Database Reference
In-Depth Information
Figure 5-1. Logical and physical reads
Let's see what happens when you insert a new row into the index. As you will remember, the data in clustered and
nonclustered indexes is sorted based on the value of the index key, and SQL Server knows the data page in which the
row must be inserted. If the data page has enough free space to accommodate a new row, that would be it. SQL Server
just inserts the new row there. However, if data page does not have enough free space, the following happens:
1.
A new data page and, if needed, a new extent are allocated.
2.
Some data from old data page is moved to the newly allocated page.
3.
Previous and next page pointers are updated in order to maintain a logical sorting order in
the index.
This process called page split . Figure 5-2 illustrates the data layout when this happens. It is worth mentioning that a
page split can happen when you update an existing row, thereby increasing its size, and the data page does not have
enough space to accommodate a new, larger version of the row.

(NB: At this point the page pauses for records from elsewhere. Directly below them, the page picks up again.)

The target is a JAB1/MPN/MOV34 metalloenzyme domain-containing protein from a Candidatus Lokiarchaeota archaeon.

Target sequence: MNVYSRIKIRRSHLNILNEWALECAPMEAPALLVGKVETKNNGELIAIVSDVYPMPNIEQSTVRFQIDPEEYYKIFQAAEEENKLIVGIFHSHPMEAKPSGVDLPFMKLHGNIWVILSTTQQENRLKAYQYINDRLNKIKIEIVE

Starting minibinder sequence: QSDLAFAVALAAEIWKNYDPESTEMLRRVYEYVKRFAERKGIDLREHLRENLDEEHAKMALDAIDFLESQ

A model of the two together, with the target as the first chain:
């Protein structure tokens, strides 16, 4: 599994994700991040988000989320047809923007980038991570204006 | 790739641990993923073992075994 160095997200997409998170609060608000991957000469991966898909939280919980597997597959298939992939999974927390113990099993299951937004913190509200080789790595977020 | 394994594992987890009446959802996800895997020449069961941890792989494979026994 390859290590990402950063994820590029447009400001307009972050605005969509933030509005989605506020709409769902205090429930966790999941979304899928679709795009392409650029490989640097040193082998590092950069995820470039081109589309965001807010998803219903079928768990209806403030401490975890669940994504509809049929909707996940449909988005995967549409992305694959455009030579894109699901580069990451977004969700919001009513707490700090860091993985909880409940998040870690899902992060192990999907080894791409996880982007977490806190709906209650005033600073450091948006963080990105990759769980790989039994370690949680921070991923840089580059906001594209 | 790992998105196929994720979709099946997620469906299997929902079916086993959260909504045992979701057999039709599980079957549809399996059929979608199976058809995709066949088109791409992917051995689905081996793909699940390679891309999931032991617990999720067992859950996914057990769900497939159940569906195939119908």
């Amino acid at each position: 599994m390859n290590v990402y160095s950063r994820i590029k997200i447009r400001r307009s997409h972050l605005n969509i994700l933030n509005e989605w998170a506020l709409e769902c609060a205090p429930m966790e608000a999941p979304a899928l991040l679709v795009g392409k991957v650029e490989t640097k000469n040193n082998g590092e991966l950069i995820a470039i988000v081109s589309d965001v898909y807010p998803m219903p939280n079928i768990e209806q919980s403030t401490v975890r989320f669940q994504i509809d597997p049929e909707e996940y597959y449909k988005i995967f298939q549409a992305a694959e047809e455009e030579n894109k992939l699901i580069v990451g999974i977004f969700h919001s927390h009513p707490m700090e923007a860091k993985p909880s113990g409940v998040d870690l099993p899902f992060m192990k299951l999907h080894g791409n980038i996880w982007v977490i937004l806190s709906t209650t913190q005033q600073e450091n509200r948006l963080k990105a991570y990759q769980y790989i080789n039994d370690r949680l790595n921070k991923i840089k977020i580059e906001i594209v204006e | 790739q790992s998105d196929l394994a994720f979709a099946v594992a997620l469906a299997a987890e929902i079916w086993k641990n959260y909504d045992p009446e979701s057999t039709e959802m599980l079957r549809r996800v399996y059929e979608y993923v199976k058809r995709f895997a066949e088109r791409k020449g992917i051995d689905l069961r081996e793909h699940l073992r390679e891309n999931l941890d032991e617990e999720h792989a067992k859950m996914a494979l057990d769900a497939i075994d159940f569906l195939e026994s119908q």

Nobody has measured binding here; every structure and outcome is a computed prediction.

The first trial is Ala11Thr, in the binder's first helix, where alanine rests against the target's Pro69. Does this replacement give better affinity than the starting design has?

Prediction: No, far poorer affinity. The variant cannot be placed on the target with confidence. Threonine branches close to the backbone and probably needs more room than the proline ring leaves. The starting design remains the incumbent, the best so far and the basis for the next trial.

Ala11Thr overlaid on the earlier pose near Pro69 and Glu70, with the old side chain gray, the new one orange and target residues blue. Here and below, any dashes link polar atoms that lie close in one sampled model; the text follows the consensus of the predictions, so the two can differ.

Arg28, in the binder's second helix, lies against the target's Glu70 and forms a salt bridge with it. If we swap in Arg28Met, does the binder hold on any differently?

Figure 5-2. Page split and fragmentation
At this point, you have index fragmentation of two kinds: internal and external.
External fragmentation means that the logical order of the pages does not match their physical order, and/or
logically subsequent pages are not located in the same or adjacent extents. Such fragmentation forces SQL Server
to jump around reading the data from the disk, which makes read-ahead less efficient and increases the number
of physical reads required. Moreover, it increases random disk I/O, which is far less efficient when compared to
sequential I/O in the case of magnetic hard drives.
Internal fragmentation , on the other hand, means that data pages in the index have free space. As a result, the
index uses more data pages to store data, which increases the number of logical reads during query execution. In
addition, SQL Server uses more memory in buffer pool to cache index pages.